Nouveau régime, mêmes méthodes
Sous Moubarak, l’Egypte ne comptait qu’une vingtaine de partis politiques, tous soumis à de nombreuses restrictions. Après la révolution, le pays connaît la création d’une quarantaine de partis politiques. Pour Hafez Abou-Seada, président de l’Organisation égyptienne des droits de l’homme, « le nouveau régime adopte la même politique que celui qui l’a précédé, en laissant faire ses partisans, lorsque ceux-ci reprochent à l’opposition athéisme et trahison ». Même avis chez le mouvement des jeunes du 6 Avril qui, dans un communiqué, affirment que « Morsi et les Frères musulmans ne se préoccupent pas de restructurer le pays, ils s’intéressent plutôt à dominer le pays et à exclure toute opposition, aidés par leurs partisans ». Un fait avéré avec le rassemblement des manifestants islamistes devant la Haute Cour constitutionnelle qui cherchait à empêcher les juges de se prononcer sur la validité du Conseil consultatif (Chambre haute du Parlement) et de l’assemblée constituante, ou encore devant la Cité des médias sous prétexte de vouloir la « purifier ».
« Le régime ferme les yeux comme si rien ne se passait, signe de son consentement », poursuit Seada, qui énumère le nombre de procès pour diffamation intentés contre des journalistes opposés au président, la fermeture de 2 chaînes satellites et l’incendie du siège du parti néo-Wafd et de son journal.
Appels à la désobéissance civile
Par ailleurs, les grèves et les manifestations n’ont jamais été aussi nombreuses.
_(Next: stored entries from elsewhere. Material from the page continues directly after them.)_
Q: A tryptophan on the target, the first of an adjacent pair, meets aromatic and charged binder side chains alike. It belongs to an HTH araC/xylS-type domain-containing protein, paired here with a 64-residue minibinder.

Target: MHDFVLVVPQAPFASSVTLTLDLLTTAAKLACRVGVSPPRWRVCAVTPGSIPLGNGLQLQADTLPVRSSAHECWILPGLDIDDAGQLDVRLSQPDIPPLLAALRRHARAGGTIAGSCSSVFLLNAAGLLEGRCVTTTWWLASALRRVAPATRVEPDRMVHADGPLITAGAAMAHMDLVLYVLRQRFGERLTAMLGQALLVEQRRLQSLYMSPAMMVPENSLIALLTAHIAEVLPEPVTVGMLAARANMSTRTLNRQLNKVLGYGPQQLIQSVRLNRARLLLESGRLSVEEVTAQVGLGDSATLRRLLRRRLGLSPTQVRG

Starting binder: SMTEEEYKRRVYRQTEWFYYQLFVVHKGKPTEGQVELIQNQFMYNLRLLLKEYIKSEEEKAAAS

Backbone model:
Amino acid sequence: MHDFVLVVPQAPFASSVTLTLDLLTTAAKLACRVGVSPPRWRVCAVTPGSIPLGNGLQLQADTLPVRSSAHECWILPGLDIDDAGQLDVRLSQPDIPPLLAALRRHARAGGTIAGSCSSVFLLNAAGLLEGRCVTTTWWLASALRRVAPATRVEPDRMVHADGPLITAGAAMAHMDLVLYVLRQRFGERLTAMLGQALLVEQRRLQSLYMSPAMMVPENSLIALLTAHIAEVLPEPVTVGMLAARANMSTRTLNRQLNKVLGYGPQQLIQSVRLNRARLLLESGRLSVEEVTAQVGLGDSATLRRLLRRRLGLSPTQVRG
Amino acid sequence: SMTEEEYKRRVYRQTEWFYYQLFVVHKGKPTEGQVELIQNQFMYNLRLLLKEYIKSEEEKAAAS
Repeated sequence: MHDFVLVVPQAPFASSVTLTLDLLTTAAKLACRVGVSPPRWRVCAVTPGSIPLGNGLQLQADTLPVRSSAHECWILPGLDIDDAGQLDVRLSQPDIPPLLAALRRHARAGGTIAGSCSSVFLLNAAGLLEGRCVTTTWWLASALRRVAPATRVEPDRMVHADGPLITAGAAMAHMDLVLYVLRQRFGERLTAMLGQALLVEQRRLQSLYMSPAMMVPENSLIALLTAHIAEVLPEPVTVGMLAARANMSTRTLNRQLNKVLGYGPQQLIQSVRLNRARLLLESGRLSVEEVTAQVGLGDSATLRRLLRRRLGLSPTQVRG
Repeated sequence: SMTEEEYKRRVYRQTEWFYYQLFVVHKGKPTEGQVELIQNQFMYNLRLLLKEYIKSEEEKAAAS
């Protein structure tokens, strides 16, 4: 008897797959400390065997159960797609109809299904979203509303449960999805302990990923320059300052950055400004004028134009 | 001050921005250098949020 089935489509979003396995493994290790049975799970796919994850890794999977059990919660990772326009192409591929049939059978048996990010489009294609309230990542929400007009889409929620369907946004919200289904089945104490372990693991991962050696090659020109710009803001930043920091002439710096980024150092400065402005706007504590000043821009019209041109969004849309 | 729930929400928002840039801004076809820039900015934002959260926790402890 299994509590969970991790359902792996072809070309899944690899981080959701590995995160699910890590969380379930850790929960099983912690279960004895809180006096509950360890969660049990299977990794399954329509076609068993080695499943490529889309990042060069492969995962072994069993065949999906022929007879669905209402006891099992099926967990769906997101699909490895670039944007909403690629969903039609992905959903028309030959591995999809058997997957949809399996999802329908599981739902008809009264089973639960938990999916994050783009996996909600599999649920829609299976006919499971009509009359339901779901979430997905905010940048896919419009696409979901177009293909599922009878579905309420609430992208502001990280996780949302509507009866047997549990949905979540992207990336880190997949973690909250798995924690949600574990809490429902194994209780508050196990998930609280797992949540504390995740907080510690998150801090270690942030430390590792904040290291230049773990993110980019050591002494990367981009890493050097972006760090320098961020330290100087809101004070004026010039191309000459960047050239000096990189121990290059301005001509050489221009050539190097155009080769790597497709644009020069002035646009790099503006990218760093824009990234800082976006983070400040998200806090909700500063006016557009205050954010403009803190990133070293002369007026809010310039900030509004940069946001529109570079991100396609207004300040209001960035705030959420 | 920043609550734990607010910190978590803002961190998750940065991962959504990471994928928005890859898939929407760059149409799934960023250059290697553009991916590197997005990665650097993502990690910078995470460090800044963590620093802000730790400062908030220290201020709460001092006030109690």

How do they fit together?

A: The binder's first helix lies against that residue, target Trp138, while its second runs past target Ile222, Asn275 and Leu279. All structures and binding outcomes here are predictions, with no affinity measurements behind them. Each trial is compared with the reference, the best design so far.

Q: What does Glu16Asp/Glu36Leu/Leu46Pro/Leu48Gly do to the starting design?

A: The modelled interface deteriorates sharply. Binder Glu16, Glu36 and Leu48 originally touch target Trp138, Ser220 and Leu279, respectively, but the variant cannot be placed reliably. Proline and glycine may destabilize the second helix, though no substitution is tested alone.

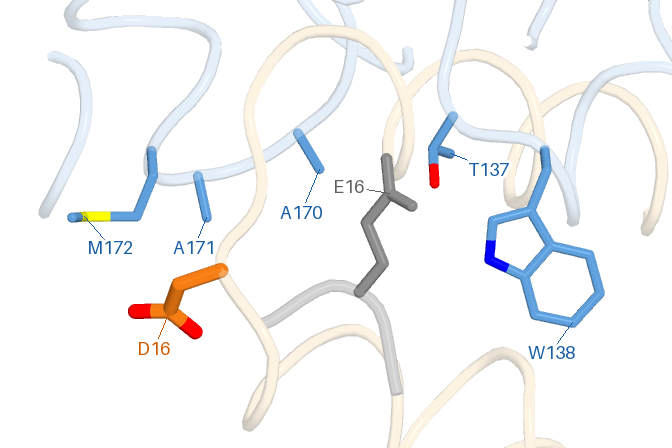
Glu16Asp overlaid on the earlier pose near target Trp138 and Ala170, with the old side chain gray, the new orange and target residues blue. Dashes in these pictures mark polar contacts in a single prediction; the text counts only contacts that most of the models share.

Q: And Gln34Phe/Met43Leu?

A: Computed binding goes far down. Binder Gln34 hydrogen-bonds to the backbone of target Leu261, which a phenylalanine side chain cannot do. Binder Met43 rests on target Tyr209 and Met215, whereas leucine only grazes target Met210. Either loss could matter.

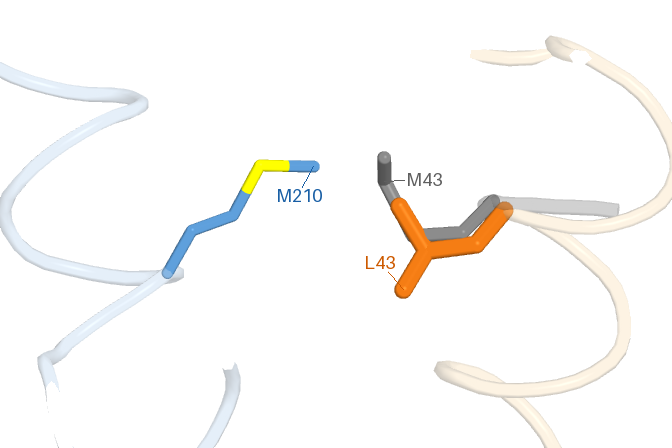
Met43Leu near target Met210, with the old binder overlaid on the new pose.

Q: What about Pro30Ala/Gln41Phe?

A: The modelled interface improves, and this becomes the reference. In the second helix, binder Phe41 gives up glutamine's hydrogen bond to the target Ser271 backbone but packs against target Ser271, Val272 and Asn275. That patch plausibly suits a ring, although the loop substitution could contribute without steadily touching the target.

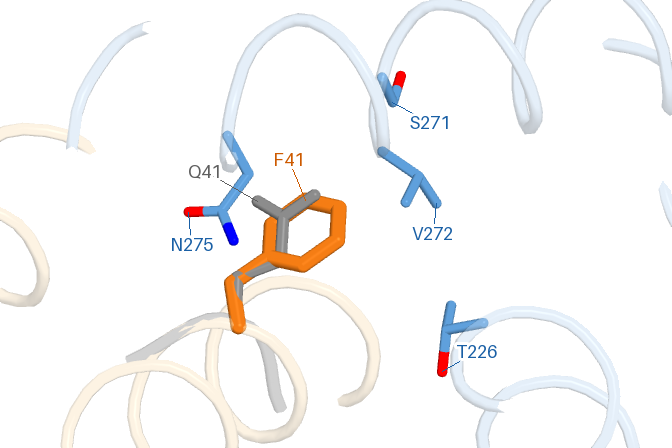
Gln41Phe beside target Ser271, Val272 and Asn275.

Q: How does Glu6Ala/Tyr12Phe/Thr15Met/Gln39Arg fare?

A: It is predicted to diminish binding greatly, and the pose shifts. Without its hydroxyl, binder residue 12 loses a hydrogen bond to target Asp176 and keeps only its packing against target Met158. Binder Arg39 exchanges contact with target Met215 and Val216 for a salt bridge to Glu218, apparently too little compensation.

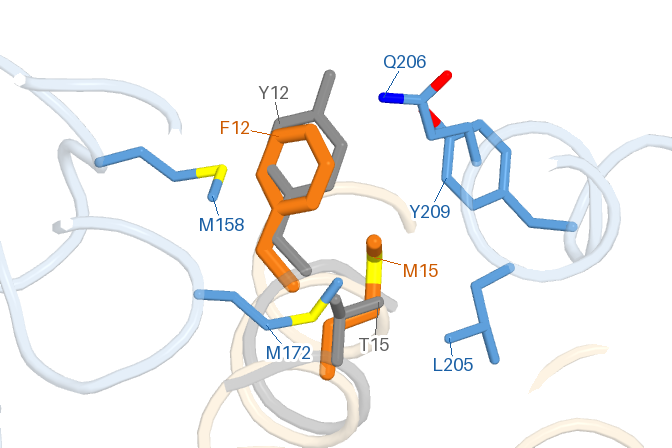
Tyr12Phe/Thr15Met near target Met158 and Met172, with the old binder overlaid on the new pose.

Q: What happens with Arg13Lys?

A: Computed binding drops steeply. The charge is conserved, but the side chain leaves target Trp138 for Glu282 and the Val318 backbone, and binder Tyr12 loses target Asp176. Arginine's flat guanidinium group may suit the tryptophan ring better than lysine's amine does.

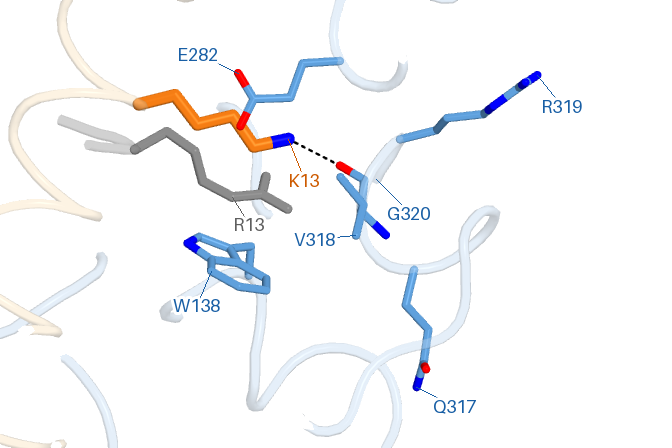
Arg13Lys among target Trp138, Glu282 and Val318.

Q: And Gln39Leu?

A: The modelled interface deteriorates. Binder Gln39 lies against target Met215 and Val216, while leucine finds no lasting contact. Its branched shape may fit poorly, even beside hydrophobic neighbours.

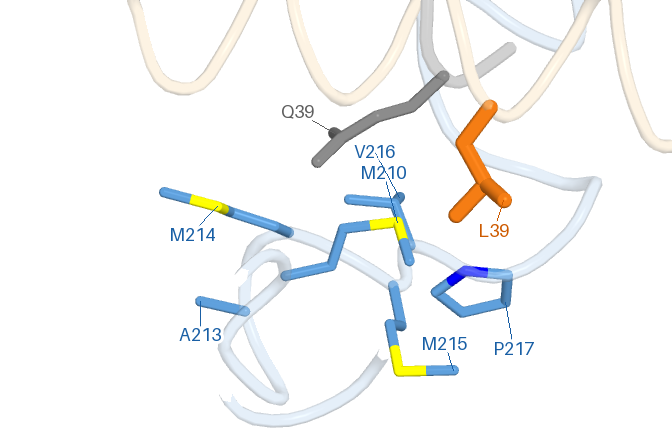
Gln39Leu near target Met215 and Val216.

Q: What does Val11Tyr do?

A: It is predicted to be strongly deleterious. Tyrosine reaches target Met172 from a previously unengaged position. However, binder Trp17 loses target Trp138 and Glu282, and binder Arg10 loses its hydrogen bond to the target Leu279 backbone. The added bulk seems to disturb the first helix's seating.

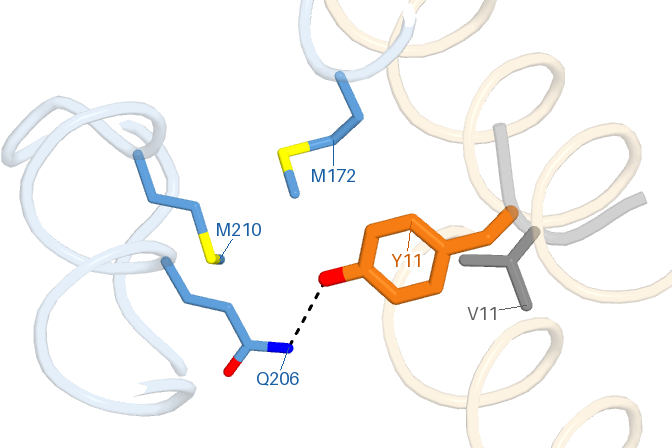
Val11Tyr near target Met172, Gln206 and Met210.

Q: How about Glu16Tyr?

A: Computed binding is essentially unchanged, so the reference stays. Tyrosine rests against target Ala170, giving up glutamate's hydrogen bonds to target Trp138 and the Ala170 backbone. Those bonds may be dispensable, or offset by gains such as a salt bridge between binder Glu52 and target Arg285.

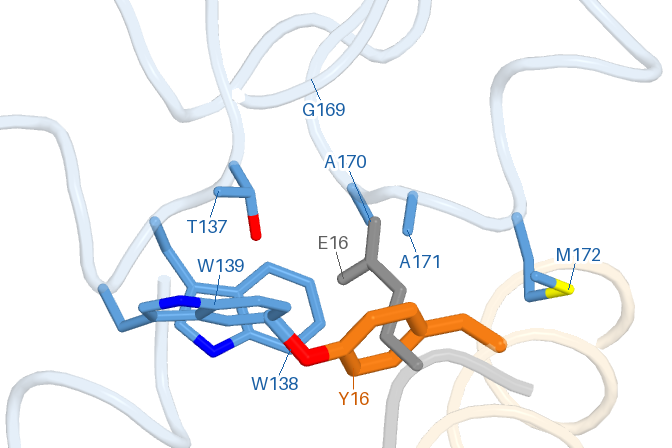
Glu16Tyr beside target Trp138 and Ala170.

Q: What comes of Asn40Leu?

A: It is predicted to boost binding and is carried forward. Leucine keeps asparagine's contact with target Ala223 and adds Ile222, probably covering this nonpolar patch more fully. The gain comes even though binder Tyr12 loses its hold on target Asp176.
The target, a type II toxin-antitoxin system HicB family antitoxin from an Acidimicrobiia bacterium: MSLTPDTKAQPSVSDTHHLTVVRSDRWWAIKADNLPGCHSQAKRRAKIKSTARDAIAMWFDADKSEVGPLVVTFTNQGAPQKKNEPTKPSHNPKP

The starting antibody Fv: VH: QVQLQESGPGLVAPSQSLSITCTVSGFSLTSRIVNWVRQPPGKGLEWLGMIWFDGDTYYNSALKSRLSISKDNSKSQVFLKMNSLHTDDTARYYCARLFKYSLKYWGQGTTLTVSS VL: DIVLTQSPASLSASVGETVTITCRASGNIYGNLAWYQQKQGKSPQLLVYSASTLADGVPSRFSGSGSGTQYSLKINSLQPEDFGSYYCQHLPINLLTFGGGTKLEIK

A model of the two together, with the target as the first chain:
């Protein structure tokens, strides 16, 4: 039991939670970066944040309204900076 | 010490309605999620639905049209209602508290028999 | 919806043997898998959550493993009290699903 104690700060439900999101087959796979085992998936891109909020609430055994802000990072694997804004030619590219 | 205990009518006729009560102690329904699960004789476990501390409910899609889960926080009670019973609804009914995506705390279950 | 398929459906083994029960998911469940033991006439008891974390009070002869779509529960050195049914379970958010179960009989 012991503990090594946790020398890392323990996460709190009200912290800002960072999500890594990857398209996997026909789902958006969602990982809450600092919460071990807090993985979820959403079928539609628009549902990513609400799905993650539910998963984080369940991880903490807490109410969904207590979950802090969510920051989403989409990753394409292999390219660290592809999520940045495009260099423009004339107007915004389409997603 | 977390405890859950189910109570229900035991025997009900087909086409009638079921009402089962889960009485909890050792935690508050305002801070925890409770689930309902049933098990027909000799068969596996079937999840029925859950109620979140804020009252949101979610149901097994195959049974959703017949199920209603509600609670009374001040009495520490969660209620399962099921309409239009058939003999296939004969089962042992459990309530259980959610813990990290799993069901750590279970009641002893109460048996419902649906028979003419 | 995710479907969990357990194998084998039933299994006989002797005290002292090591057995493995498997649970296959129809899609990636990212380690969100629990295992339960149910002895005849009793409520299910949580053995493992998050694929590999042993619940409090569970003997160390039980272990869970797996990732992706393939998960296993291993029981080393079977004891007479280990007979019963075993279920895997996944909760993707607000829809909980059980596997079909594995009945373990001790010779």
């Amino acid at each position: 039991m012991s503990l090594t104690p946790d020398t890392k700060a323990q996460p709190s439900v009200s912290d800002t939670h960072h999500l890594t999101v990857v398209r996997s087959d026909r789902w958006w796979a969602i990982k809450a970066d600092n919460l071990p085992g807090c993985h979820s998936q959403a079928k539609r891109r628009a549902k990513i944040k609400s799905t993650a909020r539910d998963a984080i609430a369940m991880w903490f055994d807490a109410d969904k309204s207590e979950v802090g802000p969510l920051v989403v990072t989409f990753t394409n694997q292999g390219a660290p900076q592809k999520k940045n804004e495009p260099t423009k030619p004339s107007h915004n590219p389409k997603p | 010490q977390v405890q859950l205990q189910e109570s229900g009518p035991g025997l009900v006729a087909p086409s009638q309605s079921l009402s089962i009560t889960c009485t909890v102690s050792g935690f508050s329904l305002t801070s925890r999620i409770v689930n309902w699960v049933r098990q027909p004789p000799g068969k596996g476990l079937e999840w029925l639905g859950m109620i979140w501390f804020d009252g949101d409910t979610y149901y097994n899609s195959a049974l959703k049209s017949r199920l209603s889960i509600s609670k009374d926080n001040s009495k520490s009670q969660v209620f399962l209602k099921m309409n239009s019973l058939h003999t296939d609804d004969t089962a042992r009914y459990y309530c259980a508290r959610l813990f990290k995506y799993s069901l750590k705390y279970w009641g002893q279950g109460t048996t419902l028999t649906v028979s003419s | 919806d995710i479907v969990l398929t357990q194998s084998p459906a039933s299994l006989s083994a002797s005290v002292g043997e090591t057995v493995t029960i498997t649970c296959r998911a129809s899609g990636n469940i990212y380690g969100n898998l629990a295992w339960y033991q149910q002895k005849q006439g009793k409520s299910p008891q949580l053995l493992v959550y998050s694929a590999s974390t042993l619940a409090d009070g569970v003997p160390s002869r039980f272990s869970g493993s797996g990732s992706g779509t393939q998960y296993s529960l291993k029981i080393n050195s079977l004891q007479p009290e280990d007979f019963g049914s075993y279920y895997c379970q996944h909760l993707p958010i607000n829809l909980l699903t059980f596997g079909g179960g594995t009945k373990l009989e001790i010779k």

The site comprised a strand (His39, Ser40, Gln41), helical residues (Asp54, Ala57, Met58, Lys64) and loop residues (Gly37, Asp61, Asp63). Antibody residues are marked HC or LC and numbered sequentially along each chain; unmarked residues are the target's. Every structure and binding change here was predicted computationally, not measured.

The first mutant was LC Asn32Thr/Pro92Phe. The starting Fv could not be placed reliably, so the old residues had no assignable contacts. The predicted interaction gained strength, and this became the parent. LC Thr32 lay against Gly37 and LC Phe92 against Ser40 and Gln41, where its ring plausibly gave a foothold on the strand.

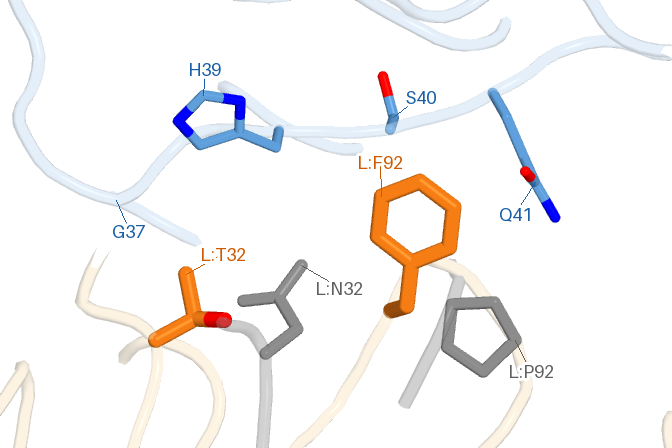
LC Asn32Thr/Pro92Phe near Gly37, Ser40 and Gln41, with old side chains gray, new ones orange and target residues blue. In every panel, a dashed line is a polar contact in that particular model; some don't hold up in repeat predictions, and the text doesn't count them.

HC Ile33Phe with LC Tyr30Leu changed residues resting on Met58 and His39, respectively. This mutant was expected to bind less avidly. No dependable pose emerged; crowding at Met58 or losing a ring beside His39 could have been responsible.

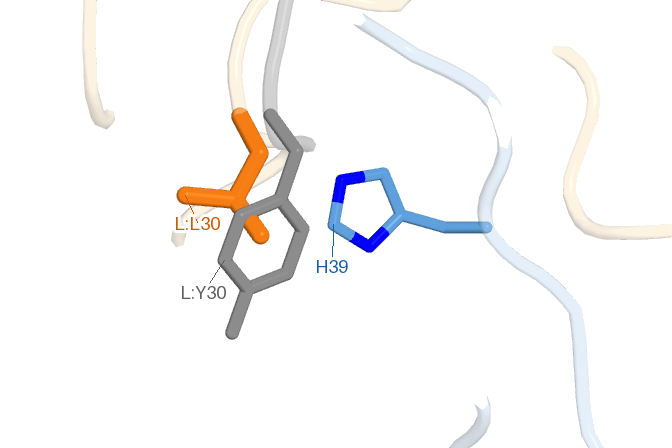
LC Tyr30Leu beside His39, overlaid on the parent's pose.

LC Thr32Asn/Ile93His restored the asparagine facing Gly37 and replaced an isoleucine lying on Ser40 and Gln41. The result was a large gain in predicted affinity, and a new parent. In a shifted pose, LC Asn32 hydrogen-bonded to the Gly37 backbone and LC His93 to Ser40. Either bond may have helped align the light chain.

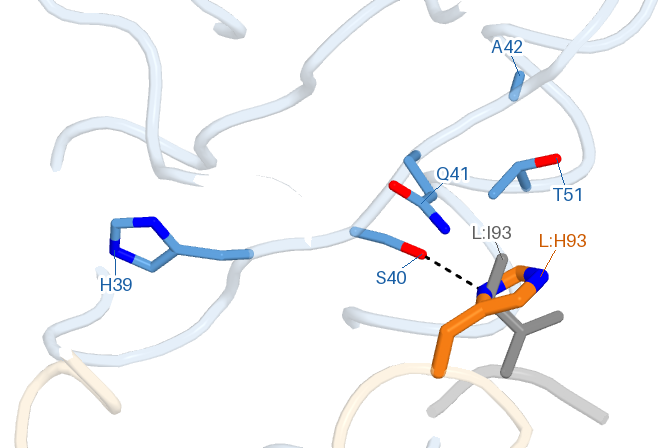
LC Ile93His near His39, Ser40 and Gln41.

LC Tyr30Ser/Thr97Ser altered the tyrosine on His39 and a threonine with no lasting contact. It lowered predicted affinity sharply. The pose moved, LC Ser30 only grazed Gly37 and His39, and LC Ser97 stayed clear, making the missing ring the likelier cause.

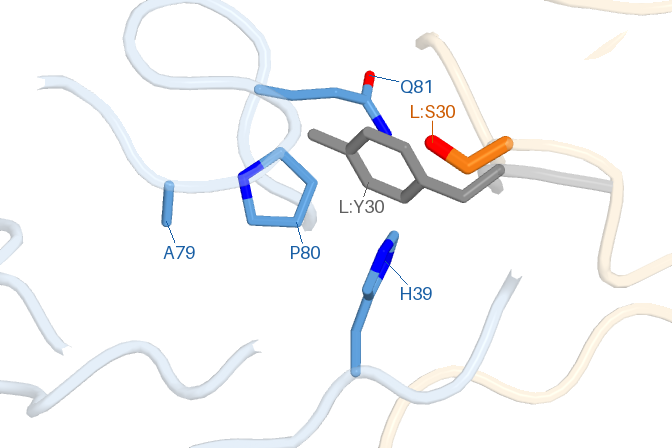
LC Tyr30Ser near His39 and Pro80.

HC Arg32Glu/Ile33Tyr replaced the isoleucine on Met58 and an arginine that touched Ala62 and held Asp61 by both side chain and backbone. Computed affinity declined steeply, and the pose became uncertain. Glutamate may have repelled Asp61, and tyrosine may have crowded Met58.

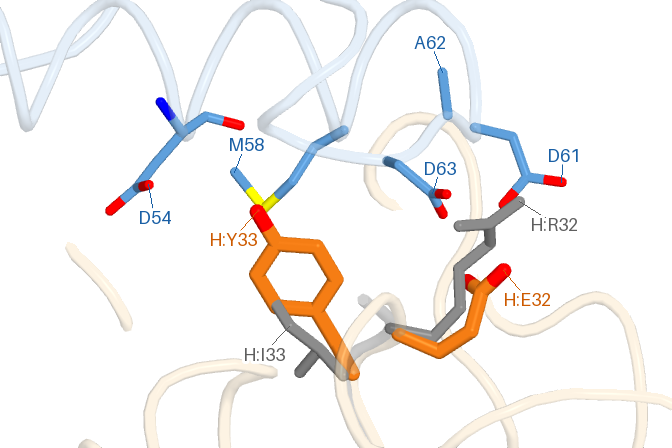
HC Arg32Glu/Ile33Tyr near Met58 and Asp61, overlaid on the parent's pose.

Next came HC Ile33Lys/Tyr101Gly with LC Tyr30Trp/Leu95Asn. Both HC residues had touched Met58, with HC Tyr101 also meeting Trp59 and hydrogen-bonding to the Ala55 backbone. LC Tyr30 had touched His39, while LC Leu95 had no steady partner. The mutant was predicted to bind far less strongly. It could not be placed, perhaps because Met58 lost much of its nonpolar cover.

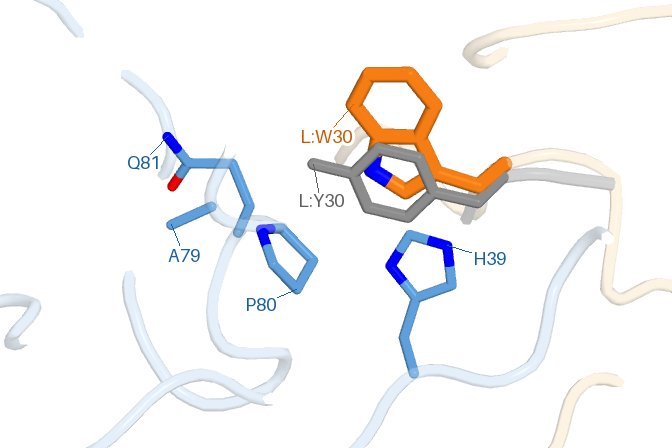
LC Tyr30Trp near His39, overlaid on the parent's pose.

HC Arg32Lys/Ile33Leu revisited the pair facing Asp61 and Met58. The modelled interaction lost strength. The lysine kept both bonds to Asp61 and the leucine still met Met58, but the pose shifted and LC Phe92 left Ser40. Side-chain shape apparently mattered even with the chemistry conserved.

Elles touchent toutes les professions, des simples employés aux magistrats, et exigent le plus souvent des augmentations de salaires et l’embauche définitive des emplois précaires. On assiste en outre à des blocages de rues et de voies ferrées, à des appels à la désobéissance civile, à des occupations d’institutions publiques : des actes qui étaient strictement interdits sous le régime de Moubarak où l’état d’urgence régnait depuis une trentaine d’années. « Aujourd’hui, les citoyens ont recours à ces méthodes pour forcer le régime à faire marche arrière, à obtenir une partie de leurs revendications et à défendre celles de la révolution pour lesquelles des centaines de personnes sont mortes », souligne Seada, tout en dénonçant le projet de loi sur le droit à manifester qui va imposer « des mesures strictes visant à interdire dorénavant les manifestations nuisant à l’ordre public ».
Saisissant bien que leur mission est loin d’être achevée, les révolutionnaires ont rendez- vous le 25 janvier sur la place Tahrir et les mêmes slogans vont retentir : « Pain, liberté, justice sociale » ... dans l’attente d’une réponse concrète.